Chris DiBona is a key advocate of open source development at Google, where he spearheads the Google Summer of Code and oversees license compliance. A former editor of Slashdot, DiBona is no stranger to the passions of the open source community.
InfoWorld spoke with the Google open source programs manager as part of its roundtable on the state of open source. Here's what DiBona sees brewing for open source.
Open source programs manager
InfoWorld: What do you see as the most pressing challenges and opportunities for open source given the current tech climate?
DiBona: I think that open source's biggest challenge is to ignore the current tech climate and continue to create software for its end-users. The tech climate, which I take to mean the mix of commercial and market influences on technology direction, is often shortsighted and selfish.
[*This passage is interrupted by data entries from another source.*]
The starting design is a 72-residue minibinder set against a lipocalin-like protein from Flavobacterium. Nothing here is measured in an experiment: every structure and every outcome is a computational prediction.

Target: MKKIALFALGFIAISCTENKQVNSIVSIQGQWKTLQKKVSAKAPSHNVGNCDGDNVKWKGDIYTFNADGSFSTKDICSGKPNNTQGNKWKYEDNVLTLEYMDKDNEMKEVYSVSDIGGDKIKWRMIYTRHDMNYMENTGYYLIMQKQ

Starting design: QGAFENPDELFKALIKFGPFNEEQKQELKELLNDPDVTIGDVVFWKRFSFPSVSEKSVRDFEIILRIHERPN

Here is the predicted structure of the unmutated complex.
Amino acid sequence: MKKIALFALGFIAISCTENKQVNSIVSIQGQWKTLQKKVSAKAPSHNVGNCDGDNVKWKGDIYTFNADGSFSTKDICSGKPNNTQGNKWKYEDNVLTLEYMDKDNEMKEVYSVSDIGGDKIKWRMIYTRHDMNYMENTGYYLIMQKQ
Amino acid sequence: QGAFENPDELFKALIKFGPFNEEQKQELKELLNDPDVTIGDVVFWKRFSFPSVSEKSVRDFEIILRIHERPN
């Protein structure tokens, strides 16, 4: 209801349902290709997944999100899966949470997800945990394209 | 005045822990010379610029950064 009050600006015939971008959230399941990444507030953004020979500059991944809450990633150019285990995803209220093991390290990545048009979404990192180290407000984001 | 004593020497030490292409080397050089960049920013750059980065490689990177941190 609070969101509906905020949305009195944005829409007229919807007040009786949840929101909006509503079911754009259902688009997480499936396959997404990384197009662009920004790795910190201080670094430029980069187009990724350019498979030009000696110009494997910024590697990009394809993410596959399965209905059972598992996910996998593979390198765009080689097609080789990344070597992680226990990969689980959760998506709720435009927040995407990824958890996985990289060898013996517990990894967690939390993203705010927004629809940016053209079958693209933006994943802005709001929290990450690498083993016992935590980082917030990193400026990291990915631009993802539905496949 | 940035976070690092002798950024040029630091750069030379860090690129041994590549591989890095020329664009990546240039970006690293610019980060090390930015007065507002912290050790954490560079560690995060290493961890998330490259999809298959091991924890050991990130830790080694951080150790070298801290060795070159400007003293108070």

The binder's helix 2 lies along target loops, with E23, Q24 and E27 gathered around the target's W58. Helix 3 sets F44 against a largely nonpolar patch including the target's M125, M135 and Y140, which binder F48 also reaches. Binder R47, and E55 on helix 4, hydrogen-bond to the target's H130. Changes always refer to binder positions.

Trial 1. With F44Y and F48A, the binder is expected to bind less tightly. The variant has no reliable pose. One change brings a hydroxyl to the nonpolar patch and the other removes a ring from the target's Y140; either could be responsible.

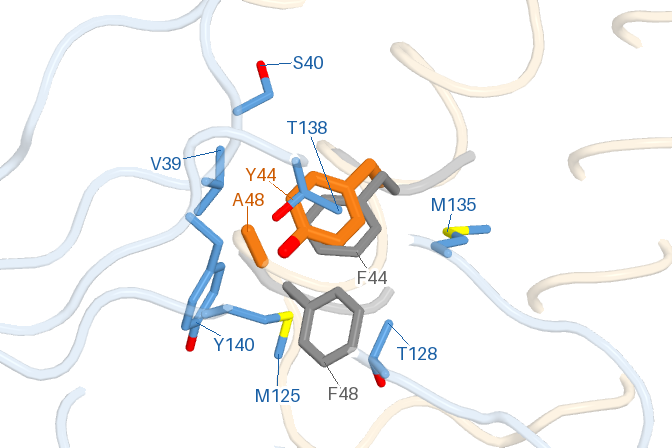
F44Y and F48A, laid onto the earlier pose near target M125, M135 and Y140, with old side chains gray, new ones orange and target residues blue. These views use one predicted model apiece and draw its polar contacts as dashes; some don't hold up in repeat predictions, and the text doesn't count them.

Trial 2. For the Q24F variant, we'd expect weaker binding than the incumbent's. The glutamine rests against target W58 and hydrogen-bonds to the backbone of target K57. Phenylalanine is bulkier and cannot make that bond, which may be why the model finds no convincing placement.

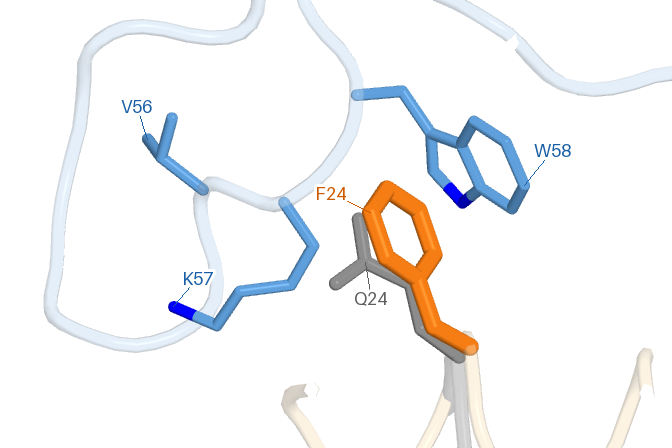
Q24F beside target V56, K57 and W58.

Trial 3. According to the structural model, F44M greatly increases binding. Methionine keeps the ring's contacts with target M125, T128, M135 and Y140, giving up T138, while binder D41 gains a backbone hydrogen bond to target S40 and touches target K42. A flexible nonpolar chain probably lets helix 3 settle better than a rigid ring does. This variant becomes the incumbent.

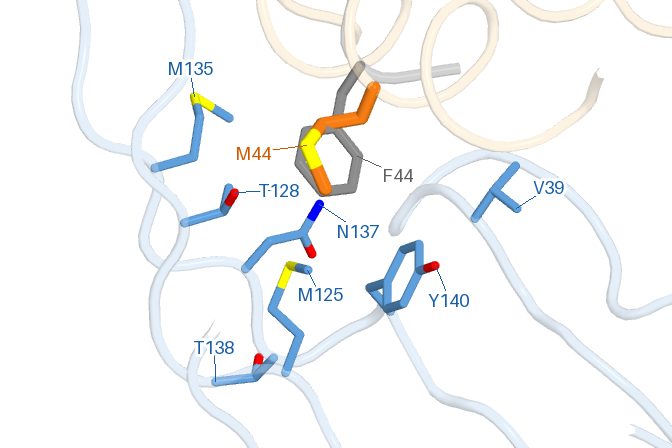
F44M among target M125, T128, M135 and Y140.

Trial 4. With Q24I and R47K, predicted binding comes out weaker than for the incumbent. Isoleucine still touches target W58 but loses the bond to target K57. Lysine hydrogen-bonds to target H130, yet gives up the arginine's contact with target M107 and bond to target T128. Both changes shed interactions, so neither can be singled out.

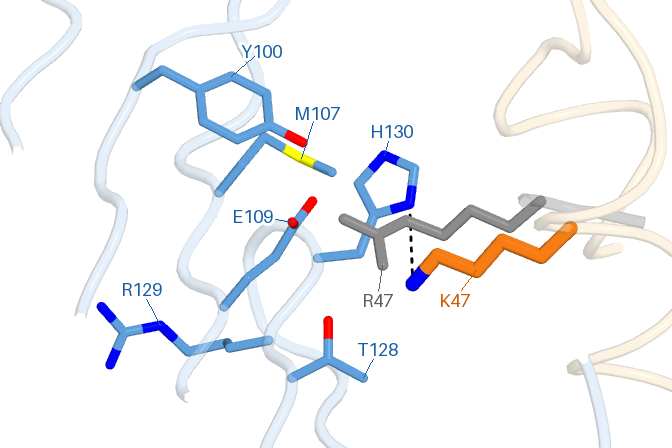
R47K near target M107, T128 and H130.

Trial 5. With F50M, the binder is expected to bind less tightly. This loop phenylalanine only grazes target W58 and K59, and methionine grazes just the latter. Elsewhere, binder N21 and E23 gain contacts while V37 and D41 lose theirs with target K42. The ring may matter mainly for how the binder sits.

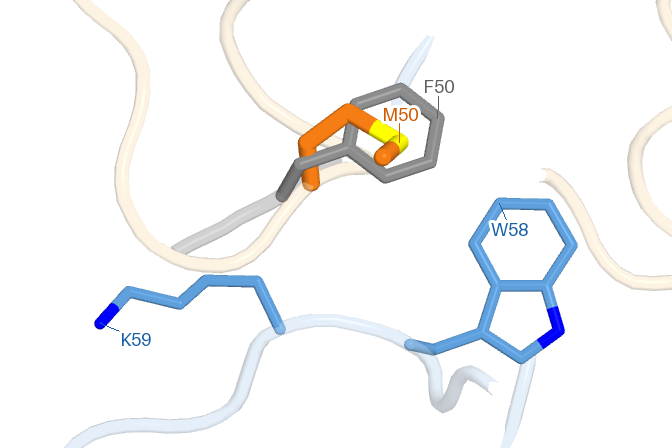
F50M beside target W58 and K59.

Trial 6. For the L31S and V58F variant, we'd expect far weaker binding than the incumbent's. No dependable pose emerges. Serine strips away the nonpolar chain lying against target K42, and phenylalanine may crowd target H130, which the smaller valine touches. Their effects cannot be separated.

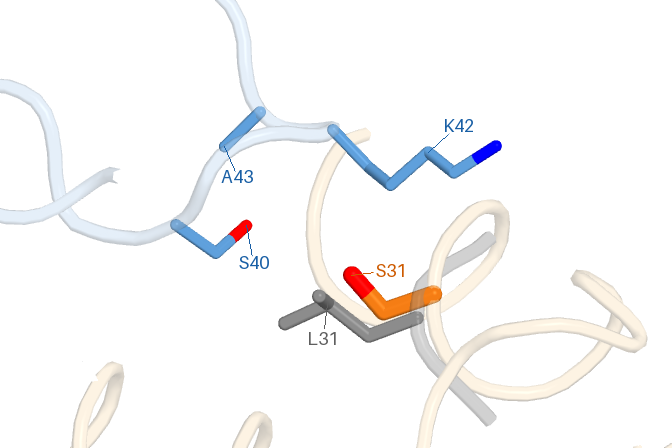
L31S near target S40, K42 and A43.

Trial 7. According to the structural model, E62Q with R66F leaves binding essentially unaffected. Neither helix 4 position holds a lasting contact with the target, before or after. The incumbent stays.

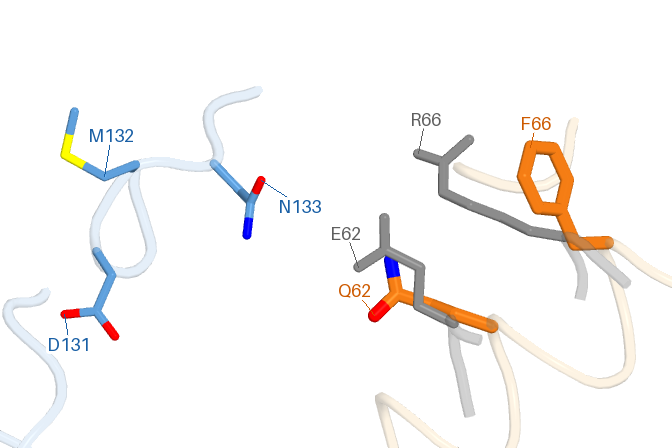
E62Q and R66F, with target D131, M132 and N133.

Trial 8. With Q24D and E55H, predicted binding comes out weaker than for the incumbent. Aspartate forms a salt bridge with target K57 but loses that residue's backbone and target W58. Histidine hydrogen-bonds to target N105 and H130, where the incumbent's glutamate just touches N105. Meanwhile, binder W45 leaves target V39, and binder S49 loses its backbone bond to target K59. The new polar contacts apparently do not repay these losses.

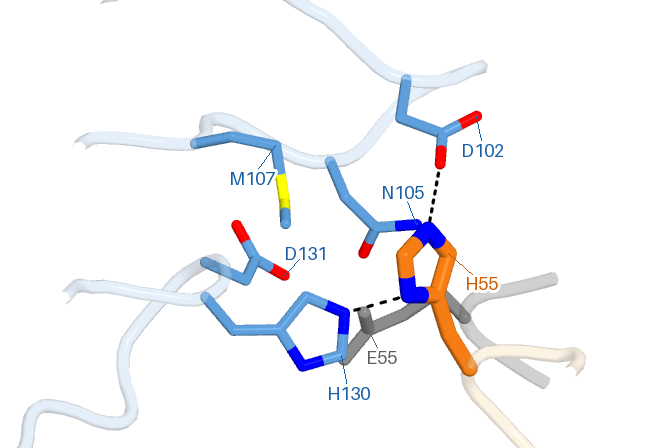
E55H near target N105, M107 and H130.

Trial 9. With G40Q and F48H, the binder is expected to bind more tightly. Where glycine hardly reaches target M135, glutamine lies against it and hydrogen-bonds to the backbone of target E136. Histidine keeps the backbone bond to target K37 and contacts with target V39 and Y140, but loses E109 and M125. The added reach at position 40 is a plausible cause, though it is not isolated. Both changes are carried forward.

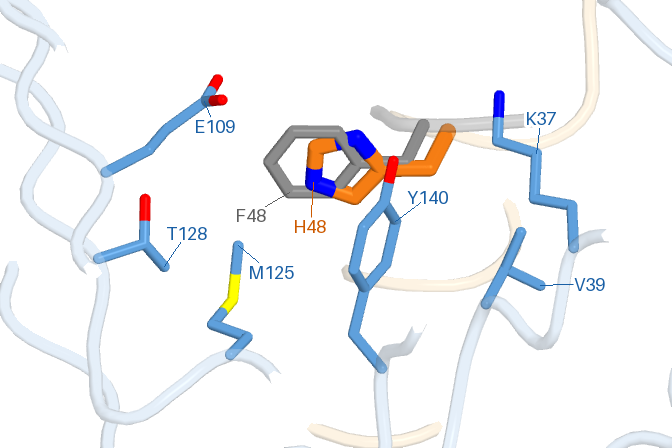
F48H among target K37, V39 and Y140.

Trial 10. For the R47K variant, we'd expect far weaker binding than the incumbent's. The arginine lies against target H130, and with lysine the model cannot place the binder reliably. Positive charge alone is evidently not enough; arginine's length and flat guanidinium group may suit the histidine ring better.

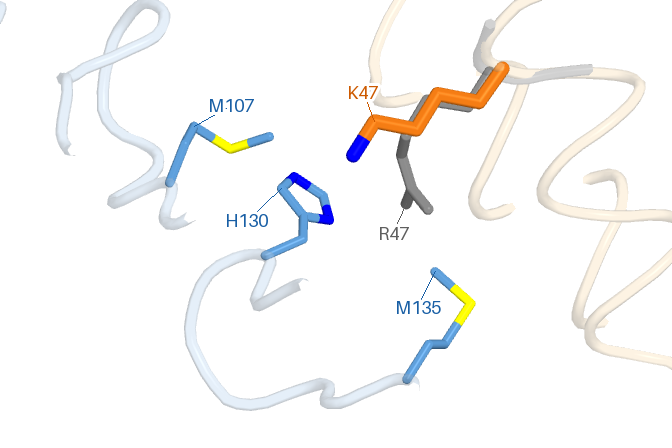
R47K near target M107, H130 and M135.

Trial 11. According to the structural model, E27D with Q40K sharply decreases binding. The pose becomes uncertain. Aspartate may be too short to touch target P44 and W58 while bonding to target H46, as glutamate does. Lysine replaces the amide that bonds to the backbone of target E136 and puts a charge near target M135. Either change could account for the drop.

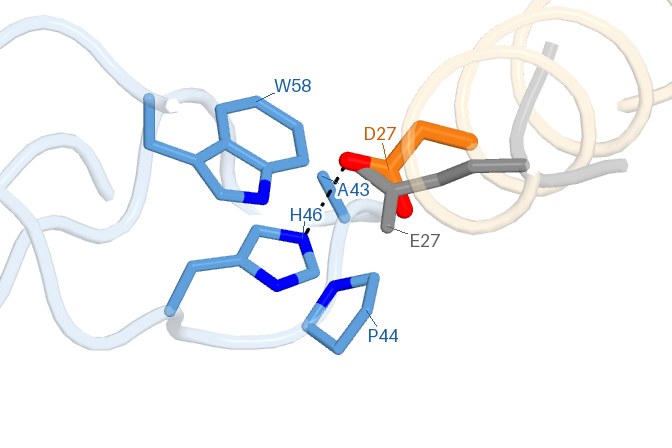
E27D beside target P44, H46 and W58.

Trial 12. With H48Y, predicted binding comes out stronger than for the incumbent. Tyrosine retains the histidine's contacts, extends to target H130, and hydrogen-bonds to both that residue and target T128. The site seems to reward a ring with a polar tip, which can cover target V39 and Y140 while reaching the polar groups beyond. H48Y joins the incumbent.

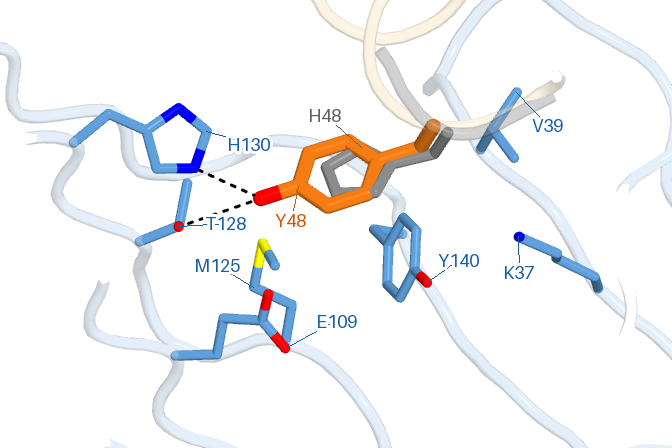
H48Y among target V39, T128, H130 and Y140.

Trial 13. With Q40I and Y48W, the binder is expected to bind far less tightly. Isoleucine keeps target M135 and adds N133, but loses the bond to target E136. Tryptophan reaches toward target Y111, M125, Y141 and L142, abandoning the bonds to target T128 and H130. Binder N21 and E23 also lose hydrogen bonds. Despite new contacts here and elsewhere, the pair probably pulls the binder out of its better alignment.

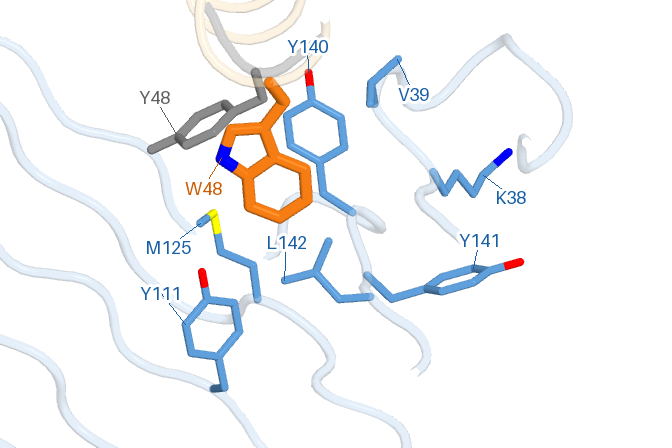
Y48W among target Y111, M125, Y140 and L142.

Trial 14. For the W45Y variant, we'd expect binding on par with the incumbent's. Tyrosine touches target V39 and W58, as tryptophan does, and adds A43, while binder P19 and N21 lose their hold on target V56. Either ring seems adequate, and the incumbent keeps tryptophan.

Open source software developers should be influenced only by its developer base first, and its user base second.
IW: Where do you see open source heading in the next five years, especially with regard to development, community, and market opportunities?
DiBona: Development: I see more interesting work happening in the Web toolkit/CMS space than in more tested and mature technologies like kernels and the like.
Community: I think that the community that matters most to me, that of the developers, is in a healthy state, growing slowly, without a lot of sturm und drang. That said, we'll see the regular ebb and flow of applications and projects, especially in the CMS space. For instance, I think that Drupal will be a dominant force for some time, but other CMSes might ebb a bit.
Market: Hmm, I think that Android will heavily influence embedded Linux upon its full release later this year. I also think that the "market" is contracting a little bit right now.
IW: Does widespread adoption and commercialization of open source software create new challenges or pressures for open source projects?
DiBona: No more so now than in the late '90s. The nice thing about commercial interest in open source is that you get some really good code accepted into important open source projects. The bad thing is that they also need to reject the crappy code that people submit into the same. Not all projects are good at rejecting poor coders and their code.
IW: What are the next steps needed for open source as a software production methodology to reach the next level?
DiBona: The marketplace is still trying to understand open source, and so a better question is, How long until the business world understands how to best use and take part in open source software development? I think the answer for some companies is never; and others, well, that depends on the company.